**** Data for the task
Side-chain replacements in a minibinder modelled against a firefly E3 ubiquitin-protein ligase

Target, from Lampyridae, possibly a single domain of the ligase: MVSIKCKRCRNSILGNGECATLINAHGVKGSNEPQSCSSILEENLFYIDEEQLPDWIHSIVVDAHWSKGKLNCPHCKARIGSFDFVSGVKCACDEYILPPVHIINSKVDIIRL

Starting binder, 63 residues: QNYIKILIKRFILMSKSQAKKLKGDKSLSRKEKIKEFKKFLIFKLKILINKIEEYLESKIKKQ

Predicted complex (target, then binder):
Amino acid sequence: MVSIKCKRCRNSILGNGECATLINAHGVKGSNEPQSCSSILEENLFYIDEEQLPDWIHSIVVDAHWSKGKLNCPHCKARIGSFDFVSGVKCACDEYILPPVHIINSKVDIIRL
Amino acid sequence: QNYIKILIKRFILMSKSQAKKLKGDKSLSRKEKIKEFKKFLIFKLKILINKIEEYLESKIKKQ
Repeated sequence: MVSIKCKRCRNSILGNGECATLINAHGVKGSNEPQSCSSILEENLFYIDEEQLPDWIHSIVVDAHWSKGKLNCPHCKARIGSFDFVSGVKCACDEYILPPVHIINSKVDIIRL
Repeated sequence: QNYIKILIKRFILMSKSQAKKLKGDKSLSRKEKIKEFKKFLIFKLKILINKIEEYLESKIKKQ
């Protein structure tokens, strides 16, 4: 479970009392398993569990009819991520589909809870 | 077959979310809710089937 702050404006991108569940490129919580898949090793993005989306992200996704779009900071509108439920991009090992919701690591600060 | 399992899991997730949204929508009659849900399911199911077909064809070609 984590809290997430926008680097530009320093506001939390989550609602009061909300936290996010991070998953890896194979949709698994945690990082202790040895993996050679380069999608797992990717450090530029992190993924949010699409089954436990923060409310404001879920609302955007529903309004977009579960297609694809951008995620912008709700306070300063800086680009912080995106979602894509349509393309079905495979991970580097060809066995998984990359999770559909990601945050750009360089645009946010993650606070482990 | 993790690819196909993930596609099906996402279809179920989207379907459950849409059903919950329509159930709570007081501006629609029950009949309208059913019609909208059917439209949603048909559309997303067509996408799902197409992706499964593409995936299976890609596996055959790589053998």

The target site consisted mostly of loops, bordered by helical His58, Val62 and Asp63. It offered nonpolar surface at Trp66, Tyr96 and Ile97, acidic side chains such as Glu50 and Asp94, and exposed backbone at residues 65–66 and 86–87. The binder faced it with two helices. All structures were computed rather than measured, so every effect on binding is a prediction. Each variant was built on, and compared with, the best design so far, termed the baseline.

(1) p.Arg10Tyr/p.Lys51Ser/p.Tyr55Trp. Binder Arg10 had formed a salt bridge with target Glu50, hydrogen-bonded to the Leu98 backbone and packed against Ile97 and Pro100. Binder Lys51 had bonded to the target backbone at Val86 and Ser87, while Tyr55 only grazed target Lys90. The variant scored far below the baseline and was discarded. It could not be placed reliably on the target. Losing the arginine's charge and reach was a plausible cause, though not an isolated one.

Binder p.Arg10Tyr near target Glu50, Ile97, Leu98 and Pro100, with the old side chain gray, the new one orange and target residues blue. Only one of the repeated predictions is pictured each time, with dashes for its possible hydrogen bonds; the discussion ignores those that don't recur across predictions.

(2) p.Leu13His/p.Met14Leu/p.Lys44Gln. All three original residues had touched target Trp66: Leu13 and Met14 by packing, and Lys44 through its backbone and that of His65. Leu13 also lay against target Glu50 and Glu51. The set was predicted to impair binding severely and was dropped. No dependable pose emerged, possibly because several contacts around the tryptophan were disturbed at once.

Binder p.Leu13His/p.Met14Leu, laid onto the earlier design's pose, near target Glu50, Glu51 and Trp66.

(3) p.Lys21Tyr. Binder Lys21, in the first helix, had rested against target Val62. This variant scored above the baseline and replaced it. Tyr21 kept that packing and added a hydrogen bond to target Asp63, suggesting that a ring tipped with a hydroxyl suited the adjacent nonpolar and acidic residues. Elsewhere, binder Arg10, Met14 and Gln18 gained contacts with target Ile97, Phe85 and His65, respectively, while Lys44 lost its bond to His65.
********
The expected result is every line above containing the string "design".

The target site consisted mostly of loops, bordered by helical His58, Val62 and Asp63. It offered nonpolar surface at Trp66, Tyr96 and Ile97, acidic side chains such as Glu50 and Asp94, and exposed backbone at residues 65–66 and 86–87. The binder faced it with two helices. All structures were computed rather than measured, so every effect on binding is a prediction. Each variant was built on, and compared with, the best design so far, termed the baseline.
Binder p.Leu13His/p.Met14Leu, laid onto the earlier design's pose, near target Glu50, Glu51 and Trp66.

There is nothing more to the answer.